Two pairs of eyebrows jerked skyward when the gun went off.
“Shit,” Howard said, “I only meant to scare you.” He lowered Donnie to the stained mattress. “Why’d you have to go grab for the gun?”
“It hurts,” Donnie said.
“It should. You got a damn bullet in your gut.” Howard looked around the one-room pigsty Donnie called home. Dirty dishes filled the sink. Flies hovered over a pizza box spread open on the small table in the corner, a stack of phonebooks and a dowel supporting one corner. “You got any towels?” Donnie pointed to an open door across the room.
Howard hurried to the bathroom, walking like he was barefoot on a carpet of rose bushes. A bath towel lay on the floor. He picked it up. A family of roaches raced behind the cracked sink. Howard dropped the towel and backed out of the bathroom. He returned to Donnie, took off his hoodie, and held it against the wound.
“All you had to do was listen, and this wouldn’t have happened,” Howard wagged his head. “All you had to do was listen.”
“Wasn’t none of your business,” Donnie said. “You should've let us be.”

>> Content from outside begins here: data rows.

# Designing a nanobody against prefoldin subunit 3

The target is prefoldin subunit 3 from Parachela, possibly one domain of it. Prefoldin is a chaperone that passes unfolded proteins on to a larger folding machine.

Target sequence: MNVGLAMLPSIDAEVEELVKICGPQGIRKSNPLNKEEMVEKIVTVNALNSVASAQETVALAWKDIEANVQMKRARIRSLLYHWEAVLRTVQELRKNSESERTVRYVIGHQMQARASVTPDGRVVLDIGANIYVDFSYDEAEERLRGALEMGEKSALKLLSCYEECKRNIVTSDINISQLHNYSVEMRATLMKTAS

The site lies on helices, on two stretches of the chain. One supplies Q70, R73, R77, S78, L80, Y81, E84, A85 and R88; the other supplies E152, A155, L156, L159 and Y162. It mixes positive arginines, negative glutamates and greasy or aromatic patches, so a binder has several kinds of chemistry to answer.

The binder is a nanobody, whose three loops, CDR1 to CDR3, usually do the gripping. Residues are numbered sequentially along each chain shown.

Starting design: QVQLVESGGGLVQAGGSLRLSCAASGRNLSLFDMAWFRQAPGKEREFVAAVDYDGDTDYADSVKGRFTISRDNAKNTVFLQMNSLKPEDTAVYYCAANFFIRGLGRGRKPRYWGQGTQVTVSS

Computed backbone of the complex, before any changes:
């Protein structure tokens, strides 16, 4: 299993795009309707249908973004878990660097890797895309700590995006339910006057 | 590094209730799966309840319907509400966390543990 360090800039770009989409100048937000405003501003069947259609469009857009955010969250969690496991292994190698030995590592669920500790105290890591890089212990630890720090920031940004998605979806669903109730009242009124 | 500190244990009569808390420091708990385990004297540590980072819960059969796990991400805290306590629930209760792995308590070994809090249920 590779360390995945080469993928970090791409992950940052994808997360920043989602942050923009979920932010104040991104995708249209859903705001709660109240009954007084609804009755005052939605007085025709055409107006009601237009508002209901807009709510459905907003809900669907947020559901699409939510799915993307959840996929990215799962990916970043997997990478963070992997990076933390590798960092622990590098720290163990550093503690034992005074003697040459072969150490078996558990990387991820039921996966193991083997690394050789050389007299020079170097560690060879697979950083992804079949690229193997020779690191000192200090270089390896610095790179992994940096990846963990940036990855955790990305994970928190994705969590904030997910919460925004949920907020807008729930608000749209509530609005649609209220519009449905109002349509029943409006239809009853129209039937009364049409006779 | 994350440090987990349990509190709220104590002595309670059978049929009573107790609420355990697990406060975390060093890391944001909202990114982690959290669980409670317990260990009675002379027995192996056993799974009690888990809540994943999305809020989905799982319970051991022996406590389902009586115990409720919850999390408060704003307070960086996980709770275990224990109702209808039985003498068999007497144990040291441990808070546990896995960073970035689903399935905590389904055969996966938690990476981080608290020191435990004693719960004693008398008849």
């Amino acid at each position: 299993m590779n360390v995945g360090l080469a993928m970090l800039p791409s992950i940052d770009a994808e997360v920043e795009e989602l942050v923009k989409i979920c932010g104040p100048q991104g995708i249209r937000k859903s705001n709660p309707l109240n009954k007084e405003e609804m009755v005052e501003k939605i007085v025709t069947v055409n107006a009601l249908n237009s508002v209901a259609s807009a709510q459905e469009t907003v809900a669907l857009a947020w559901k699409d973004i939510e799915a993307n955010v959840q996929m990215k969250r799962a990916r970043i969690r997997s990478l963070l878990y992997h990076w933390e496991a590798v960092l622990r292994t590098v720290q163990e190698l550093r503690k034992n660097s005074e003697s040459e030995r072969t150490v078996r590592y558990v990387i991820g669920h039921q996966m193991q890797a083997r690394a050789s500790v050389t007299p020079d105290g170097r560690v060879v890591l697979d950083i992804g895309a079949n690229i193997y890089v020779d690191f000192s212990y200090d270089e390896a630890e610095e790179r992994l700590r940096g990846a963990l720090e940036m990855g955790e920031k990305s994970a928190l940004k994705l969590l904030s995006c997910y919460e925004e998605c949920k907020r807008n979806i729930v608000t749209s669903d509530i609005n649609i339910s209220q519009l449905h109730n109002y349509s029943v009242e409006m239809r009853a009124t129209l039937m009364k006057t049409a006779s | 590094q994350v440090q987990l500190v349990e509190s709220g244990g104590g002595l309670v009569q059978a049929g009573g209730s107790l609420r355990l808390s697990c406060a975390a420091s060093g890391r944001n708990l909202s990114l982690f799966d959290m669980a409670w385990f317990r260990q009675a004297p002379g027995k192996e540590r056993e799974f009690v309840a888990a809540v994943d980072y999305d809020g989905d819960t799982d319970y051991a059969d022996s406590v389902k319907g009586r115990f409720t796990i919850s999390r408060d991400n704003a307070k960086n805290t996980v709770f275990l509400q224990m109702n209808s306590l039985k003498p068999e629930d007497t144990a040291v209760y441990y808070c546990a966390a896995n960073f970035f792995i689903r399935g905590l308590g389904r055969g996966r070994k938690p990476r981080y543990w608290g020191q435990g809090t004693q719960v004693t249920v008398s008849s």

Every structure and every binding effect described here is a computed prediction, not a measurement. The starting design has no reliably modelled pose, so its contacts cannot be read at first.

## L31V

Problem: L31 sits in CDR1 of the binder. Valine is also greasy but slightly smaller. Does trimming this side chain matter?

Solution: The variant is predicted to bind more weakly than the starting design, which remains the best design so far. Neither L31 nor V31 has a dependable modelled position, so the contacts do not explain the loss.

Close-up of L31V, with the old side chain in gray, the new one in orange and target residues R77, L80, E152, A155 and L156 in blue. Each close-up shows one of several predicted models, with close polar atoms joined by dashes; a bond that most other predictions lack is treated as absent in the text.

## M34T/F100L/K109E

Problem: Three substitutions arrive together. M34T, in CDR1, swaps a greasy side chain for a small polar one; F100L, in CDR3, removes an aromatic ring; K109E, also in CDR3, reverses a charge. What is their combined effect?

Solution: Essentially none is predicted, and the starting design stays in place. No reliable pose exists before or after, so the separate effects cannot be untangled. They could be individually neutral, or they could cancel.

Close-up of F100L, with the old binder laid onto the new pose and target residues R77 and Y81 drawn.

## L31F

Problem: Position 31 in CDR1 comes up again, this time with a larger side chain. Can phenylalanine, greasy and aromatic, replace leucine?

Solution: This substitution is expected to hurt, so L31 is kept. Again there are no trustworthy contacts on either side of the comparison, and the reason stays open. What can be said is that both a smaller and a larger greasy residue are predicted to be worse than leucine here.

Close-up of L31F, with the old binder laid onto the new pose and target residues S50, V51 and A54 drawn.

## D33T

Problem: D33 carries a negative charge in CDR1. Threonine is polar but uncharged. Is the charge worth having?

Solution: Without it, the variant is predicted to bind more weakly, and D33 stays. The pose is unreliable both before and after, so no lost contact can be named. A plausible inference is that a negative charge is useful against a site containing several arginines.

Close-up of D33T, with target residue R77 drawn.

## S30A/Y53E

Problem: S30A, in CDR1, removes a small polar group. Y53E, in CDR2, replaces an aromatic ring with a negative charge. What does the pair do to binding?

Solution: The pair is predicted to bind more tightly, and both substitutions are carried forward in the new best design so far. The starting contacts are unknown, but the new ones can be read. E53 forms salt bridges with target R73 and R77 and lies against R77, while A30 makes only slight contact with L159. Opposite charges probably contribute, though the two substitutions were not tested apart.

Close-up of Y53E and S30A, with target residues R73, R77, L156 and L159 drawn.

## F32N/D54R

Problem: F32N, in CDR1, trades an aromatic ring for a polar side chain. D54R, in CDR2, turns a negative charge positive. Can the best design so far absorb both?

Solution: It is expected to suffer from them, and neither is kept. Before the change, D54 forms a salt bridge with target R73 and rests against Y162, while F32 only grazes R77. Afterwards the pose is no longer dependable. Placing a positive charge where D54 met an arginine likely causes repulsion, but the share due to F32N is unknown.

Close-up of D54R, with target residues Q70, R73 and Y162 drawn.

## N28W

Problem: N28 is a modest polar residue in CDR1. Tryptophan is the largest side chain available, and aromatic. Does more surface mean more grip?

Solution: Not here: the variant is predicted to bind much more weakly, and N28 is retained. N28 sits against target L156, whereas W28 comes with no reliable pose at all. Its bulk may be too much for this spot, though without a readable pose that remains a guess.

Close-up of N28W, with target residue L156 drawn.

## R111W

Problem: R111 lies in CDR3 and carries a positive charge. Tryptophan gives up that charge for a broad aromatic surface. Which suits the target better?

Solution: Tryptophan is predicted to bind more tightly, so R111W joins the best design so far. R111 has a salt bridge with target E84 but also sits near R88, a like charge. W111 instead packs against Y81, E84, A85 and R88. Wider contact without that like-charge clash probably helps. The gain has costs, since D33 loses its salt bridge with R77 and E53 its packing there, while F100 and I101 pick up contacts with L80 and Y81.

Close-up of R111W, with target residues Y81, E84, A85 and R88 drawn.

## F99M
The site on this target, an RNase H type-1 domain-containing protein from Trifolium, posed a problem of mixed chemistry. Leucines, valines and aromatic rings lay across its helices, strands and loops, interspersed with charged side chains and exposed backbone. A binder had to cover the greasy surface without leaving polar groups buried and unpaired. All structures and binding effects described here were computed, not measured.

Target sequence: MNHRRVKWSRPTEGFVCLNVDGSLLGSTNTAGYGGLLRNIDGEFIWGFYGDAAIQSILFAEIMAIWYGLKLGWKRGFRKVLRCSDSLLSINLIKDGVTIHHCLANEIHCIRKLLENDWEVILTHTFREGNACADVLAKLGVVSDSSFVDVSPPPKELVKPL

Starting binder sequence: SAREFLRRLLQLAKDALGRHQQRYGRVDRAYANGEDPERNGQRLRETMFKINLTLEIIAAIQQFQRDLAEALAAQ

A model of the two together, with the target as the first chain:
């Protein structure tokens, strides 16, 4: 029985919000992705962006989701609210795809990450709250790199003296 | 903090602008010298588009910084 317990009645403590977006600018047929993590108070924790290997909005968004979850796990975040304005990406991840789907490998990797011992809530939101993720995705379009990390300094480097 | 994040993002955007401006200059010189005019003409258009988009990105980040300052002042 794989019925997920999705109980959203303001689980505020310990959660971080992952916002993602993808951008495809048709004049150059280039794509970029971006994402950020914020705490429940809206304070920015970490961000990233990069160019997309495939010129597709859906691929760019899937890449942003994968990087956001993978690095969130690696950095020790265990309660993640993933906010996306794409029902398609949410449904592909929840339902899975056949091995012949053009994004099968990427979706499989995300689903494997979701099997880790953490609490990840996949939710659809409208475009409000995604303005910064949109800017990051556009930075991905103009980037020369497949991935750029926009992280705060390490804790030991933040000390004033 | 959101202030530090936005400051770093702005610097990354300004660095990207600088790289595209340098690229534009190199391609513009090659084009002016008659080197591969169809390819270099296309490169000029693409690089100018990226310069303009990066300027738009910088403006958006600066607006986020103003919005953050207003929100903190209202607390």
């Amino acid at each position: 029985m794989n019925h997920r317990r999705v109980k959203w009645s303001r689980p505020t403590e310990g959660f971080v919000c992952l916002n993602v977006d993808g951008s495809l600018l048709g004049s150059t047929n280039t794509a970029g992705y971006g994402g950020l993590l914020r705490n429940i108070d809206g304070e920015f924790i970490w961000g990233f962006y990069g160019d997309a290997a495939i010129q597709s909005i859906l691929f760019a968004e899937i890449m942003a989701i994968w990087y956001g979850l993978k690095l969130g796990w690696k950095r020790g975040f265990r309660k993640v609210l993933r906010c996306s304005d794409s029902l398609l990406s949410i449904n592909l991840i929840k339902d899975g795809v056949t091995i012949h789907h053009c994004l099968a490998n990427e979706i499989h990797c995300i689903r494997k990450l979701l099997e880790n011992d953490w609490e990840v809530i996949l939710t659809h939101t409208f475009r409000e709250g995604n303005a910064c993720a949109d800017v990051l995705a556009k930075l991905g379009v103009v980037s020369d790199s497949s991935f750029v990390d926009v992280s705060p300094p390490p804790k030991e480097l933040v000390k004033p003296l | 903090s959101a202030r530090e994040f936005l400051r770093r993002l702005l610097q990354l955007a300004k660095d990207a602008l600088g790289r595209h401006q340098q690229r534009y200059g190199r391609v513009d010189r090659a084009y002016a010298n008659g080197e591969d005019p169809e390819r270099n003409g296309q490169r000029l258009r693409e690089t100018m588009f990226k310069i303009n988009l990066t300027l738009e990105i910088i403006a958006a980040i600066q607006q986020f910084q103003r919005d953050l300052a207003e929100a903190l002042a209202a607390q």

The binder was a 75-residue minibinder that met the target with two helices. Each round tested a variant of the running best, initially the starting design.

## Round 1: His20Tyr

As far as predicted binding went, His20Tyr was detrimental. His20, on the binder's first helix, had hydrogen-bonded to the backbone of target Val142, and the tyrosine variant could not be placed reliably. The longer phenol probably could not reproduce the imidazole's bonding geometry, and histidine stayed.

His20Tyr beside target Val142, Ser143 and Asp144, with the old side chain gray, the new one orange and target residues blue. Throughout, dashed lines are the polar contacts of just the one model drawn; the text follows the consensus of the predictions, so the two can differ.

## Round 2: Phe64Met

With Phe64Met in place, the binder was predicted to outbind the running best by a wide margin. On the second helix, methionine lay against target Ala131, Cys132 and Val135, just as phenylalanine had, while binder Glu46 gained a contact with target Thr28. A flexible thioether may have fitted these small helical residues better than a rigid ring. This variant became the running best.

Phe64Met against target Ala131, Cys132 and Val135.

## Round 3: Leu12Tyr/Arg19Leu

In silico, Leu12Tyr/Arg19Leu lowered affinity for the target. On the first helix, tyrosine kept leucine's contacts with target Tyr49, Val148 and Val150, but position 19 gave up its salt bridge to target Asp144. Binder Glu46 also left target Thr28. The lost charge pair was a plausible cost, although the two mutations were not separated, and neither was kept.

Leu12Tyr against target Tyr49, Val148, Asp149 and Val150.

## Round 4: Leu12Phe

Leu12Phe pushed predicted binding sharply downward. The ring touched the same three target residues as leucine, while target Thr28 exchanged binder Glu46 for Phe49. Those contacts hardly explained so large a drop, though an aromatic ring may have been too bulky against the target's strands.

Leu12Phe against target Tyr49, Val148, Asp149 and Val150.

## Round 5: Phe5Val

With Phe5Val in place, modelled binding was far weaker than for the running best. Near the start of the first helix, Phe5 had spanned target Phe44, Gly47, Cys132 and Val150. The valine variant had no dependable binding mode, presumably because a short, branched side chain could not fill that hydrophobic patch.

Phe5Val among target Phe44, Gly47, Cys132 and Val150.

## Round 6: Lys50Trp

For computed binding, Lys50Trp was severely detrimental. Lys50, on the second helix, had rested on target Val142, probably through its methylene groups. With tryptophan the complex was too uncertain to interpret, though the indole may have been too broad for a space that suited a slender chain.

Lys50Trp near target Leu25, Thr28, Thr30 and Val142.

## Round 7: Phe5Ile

“My family is my business.”
“You gonna get me some help?” Donnie groaned as he straightened out his legs.
“I gotta think.” Howard sat and leaned against the wall. Worst thing he ever did, buy a gun. It didn’t protect anybody in the end. “All you had to do was walk away and leave my daughter alone.” Howard hugged his knees to his chest and stared at the sky through torn curtains.
He saw himself as a young boy, in the apartment with his mom and five siblings. He remembered the day Mr. Hodgins calmly answered his questions as the neighborhood electrician fixed a short in the plug for the refrigerator. Howard was seventeen, and old man Hodgins asked him if he’d like to earn some money. Howard worked for the man for ten years before Mr. Hodgins sold the business to Howard.
Now he had a wife and two kids of his own. He was a respected businessman and an elder in his church. He couldn’t lose all that over a stupid punk. He put his head in his hands and thought about his options.
“I can't believe Francine kept your relationship a secret from me.”
“She was afraid you’d find out, because. . . Well, you know.” Donny stared at the blood then lifted his head. “It doesn’t hurt as much, but I still need to get to a hospital.”
Howard inhaled the fetid air and ran a hand over his bald head. He took in a deep breath and blew it out through tense lips. He knew this neighborhood. Nobody ever saw anything.
“Okay, I know what we’re gonna do.” Howard heard the life wheezing out of the boy’s body. “We're gonna sit and wait.”